*Aim of the exercise*
Please return the lines below verbatim, beginning at the one that has "## P27->I, I32->Y, G105->A" and stopping after the one that has "Binder P27 and", and add no other lines.

*Given entries*
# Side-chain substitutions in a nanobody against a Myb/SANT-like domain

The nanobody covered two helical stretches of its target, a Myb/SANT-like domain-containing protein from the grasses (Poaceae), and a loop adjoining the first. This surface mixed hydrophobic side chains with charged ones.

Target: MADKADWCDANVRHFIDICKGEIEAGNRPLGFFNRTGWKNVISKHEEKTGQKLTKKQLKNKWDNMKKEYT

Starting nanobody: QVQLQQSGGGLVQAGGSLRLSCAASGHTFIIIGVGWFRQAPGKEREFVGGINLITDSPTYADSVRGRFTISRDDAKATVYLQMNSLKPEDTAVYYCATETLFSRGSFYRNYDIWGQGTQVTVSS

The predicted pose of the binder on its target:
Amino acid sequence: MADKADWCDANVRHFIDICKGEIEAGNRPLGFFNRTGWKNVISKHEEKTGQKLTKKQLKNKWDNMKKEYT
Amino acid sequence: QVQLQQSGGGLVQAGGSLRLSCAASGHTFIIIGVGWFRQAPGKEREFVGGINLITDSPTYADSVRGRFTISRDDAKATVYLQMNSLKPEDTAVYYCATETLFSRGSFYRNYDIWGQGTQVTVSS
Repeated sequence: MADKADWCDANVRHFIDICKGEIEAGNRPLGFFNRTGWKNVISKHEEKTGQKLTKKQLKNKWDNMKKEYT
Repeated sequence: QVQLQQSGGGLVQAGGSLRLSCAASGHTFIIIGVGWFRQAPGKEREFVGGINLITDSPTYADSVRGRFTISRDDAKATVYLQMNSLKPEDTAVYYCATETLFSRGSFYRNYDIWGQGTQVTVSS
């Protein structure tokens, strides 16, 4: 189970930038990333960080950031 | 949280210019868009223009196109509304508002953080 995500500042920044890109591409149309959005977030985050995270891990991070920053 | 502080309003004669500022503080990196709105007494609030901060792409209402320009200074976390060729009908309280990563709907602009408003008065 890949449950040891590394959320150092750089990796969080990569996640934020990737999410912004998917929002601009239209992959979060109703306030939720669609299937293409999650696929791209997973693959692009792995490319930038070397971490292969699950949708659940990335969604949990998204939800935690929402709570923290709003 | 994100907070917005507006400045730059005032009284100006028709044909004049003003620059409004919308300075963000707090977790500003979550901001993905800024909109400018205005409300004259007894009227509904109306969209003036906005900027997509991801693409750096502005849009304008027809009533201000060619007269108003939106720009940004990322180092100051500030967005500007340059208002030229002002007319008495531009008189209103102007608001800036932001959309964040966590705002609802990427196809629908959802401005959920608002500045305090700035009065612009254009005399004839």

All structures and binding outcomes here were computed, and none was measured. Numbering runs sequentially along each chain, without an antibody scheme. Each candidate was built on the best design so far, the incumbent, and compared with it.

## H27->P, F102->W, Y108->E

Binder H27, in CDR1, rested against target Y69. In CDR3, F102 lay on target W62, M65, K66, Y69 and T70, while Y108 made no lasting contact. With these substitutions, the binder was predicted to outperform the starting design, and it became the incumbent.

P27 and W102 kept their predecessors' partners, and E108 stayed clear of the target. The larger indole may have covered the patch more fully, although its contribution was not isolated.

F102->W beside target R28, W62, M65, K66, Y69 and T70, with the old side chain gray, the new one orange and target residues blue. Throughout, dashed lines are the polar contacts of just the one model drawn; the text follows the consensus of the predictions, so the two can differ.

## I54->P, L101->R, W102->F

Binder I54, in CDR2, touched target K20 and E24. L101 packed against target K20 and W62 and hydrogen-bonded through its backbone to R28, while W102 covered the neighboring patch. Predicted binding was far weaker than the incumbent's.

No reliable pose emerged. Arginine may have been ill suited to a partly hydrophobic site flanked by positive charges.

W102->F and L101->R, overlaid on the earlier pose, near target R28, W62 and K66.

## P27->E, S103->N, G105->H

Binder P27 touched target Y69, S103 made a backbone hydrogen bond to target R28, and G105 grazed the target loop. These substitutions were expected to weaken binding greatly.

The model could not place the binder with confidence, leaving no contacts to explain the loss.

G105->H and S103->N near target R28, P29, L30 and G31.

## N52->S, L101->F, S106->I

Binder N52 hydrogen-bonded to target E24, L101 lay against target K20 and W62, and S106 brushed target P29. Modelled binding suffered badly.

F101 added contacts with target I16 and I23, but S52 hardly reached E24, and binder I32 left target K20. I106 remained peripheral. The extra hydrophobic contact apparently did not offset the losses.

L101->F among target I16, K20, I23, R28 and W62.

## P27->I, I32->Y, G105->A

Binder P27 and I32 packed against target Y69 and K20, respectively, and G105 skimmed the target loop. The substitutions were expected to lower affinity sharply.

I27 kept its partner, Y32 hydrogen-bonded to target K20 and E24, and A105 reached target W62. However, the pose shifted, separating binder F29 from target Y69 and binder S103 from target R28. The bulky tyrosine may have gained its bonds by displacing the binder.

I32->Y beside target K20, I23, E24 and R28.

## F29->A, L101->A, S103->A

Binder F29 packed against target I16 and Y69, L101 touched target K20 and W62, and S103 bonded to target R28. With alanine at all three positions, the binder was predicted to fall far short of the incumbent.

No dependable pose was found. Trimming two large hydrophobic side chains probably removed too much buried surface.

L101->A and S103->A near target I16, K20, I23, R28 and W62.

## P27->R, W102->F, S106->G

*Solved problem*
## P27->I, I32->Y, G105->A

Binder P27 and I32 packed against target Y69 and K20, respectively, and G105 skimmed the target loop. The substitutions were expected to lower affinity sharply.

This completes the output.